WORK INSTRUCTIONS: Search the data for "grazes". Each line containing it is to be copied.

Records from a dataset
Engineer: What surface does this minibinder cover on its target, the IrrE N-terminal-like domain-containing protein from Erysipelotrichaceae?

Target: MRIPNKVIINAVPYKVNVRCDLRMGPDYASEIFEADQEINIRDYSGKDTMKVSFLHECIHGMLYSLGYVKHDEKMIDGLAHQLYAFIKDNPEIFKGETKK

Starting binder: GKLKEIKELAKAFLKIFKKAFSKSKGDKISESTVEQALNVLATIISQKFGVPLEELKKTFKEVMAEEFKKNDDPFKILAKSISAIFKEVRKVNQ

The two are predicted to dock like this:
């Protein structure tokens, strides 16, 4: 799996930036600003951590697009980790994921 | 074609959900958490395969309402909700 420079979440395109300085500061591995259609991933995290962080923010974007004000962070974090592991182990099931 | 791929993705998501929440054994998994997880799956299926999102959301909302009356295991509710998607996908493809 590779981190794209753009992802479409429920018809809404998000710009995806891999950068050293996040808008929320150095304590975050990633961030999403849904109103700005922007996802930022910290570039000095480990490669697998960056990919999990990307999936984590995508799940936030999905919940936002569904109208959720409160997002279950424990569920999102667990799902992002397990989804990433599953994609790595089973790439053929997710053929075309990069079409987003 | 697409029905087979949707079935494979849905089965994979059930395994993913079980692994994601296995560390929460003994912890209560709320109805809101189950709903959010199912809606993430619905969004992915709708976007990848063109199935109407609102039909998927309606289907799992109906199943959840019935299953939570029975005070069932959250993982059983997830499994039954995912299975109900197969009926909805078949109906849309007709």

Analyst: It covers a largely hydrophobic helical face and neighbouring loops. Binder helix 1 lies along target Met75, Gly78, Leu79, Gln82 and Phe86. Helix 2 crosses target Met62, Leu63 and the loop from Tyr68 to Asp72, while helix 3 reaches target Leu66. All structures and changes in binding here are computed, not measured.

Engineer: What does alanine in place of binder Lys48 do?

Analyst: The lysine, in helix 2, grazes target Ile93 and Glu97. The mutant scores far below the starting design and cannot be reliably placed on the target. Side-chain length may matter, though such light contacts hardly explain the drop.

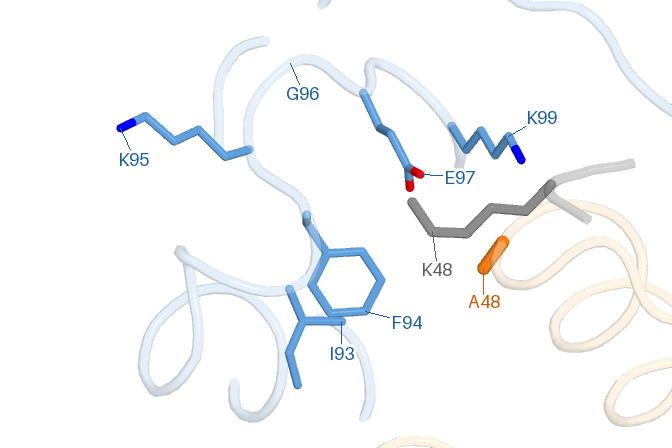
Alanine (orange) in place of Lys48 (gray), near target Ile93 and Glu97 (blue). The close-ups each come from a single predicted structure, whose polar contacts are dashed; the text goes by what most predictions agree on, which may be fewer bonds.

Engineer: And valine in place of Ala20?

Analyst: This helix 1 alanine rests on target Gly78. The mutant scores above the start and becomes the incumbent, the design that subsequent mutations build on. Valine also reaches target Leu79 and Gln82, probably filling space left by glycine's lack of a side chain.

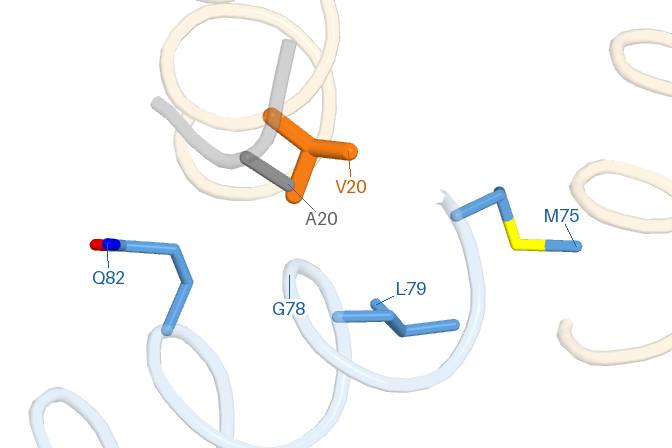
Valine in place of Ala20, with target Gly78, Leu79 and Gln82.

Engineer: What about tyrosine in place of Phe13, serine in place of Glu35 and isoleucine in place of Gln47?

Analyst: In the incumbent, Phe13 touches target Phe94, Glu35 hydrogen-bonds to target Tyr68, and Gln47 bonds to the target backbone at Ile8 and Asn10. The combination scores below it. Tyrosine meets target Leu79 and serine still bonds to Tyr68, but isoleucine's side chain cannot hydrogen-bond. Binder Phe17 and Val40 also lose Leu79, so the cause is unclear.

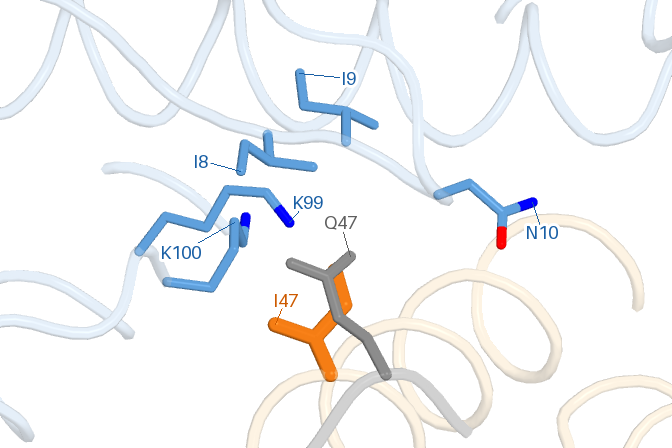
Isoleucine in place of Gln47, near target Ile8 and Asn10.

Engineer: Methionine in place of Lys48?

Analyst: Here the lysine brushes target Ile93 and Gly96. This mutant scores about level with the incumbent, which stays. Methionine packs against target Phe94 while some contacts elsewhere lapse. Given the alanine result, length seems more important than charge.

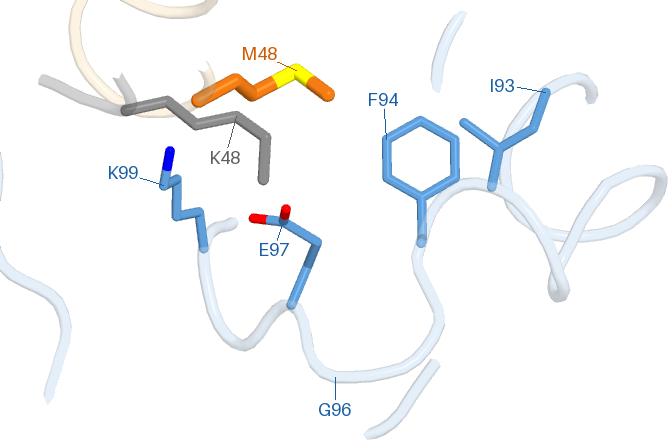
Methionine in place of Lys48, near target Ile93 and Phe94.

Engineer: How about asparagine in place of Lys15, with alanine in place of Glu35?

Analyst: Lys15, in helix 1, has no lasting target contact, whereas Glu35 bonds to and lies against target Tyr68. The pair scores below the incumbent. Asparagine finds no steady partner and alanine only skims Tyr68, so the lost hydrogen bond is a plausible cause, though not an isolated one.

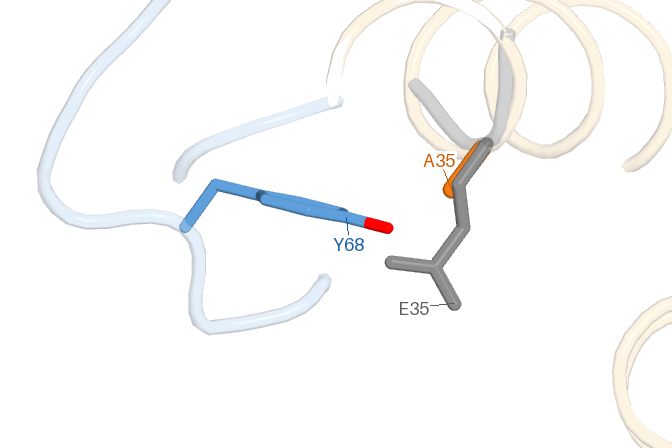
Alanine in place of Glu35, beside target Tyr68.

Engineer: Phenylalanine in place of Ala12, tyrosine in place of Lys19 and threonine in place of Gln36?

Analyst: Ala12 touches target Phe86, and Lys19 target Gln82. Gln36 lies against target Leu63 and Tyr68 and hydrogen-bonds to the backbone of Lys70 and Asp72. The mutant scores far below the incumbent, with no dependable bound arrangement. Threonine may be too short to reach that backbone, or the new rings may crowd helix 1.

---

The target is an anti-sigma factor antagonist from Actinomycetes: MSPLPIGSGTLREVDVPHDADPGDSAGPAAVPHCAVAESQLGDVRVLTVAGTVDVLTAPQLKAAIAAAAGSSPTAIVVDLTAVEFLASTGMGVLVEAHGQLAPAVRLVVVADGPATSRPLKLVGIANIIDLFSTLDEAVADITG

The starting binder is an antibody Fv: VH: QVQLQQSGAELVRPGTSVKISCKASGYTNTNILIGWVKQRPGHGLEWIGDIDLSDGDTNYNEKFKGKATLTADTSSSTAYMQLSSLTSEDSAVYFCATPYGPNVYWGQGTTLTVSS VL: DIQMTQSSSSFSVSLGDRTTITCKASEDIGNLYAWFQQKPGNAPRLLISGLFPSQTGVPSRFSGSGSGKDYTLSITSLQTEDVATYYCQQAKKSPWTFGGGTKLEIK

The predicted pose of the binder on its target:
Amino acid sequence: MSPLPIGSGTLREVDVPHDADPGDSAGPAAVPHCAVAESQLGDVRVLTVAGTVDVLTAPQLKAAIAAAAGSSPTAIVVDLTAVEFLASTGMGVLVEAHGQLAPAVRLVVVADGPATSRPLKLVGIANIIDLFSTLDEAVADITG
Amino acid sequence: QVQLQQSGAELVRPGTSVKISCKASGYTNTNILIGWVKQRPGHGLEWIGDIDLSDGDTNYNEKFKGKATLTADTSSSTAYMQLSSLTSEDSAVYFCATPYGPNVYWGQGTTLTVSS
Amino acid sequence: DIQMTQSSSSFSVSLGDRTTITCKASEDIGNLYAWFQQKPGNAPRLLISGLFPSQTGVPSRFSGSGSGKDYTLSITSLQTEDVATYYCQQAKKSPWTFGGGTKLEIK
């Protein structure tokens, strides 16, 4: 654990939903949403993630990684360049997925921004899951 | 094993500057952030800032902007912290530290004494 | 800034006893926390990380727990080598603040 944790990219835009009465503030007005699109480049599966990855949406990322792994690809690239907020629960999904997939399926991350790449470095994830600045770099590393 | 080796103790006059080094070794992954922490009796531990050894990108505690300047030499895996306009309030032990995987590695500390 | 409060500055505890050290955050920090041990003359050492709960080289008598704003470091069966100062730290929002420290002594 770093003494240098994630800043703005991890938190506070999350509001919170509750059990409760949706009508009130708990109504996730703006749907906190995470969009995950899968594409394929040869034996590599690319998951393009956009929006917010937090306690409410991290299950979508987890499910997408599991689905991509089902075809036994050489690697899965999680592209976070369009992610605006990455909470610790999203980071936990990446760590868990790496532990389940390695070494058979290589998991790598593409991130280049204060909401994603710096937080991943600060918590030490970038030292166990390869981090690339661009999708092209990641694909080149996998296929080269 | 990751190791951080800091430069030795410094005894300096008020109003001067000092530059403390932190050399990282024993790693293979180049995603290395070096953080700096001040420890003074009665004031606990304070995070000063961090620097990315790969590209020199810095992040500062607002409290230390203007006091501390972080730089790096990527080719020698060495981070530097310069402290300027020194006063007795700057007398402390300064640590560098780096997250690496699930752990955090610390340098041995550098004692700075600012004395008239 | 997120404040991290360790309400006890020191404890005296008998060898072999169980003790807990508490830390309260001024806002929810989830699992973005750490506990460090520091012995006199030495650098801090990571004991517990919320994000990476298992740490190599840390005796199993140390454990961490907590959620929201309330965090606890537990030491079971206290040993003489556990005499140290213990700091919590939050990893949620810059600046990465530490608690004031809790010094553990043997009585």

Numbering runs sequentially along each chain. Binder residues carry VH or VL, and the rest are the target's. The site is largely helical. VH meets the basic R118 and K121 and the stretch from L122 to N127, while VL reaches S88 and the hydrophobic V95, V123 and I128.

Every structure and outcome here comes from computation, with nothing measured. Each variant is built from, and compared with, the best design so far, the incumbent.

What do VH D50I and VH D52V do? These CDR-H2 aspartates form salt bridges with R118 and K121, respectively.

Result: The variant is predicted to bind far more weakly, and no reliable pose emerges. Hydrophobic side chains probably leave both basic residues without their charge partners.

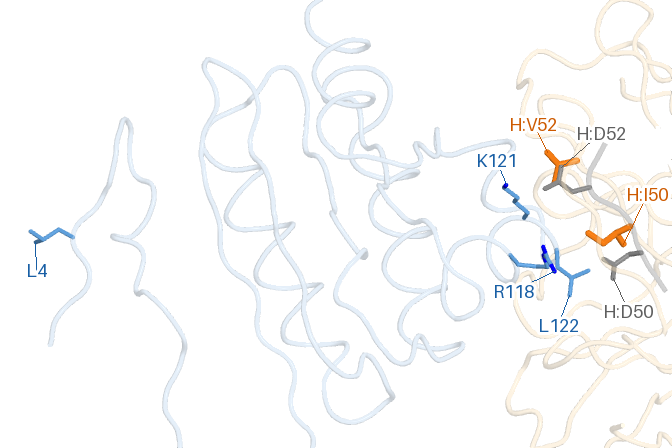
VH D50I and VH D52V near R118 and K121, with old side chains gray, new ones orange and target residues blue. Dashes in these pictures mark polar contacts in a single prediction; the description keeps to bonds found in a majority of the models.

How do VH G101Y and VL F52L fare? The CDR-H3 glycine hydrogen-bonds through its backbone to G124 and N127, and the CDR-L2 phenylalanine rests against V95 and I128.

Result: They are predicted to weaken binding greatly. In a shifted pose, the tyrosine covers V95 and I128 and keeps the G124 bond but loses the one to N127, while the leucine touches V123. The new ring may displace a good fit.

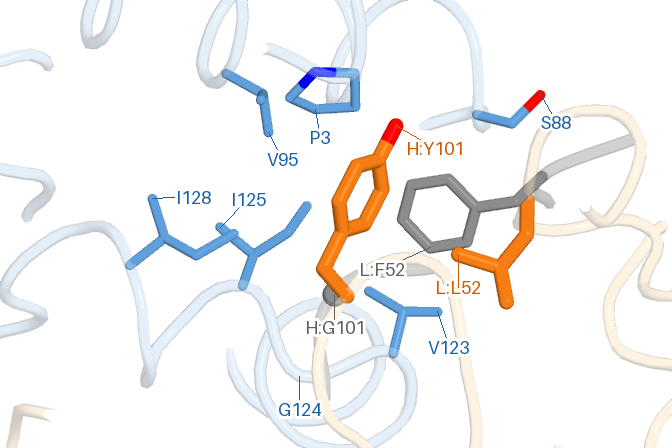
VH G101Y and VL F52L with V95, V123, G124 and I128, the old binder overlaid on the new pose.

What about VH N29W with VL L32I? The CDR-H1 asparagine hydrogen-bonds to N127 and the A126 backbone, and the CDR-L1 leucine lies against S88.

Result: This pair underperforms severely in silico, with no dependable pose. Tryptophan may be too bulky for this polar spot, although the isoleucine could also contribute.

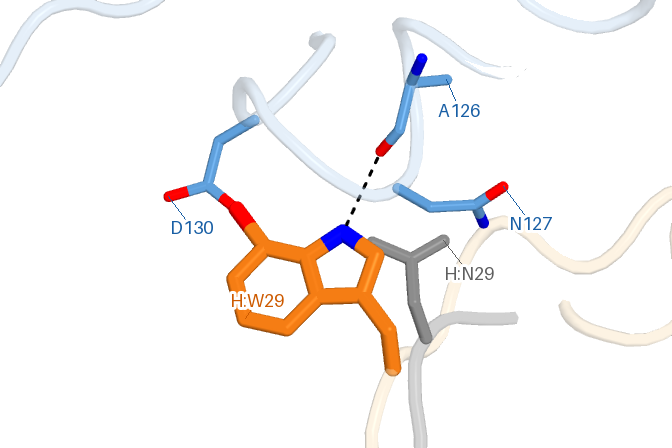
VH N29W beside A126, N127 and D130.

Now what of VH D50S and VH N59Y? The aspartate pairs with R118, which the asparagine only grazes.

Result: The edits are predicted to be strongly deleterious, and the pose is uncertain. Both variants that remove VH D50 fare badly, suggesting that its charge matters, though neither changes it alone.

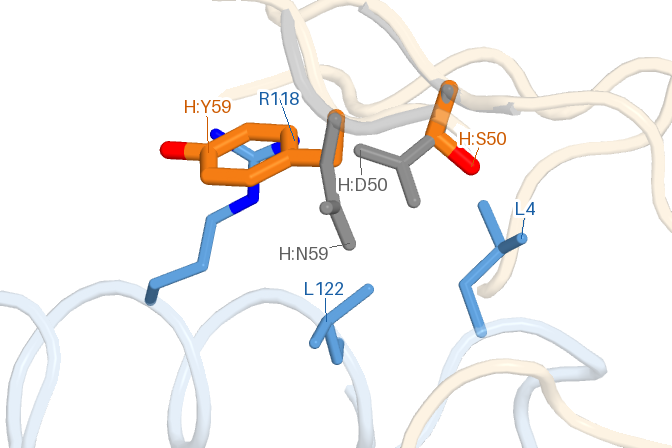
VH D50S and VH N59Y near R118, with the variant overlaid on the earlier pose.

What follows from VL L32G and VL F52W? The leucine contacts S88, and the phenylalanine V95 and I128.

OUTPUT FOR THIS TASK:
Analyst: The lysine, in helix 2, grazes target Ile93 and Glu97. The mutant scores far below the starting design and cannot be reliably placed on the target. Side-chain length may matter, though such light contacts hardly explain the drop.
Now what of VH D50S and VH N59Y? The aspartate pairs with R118, which the asparagine only grazes.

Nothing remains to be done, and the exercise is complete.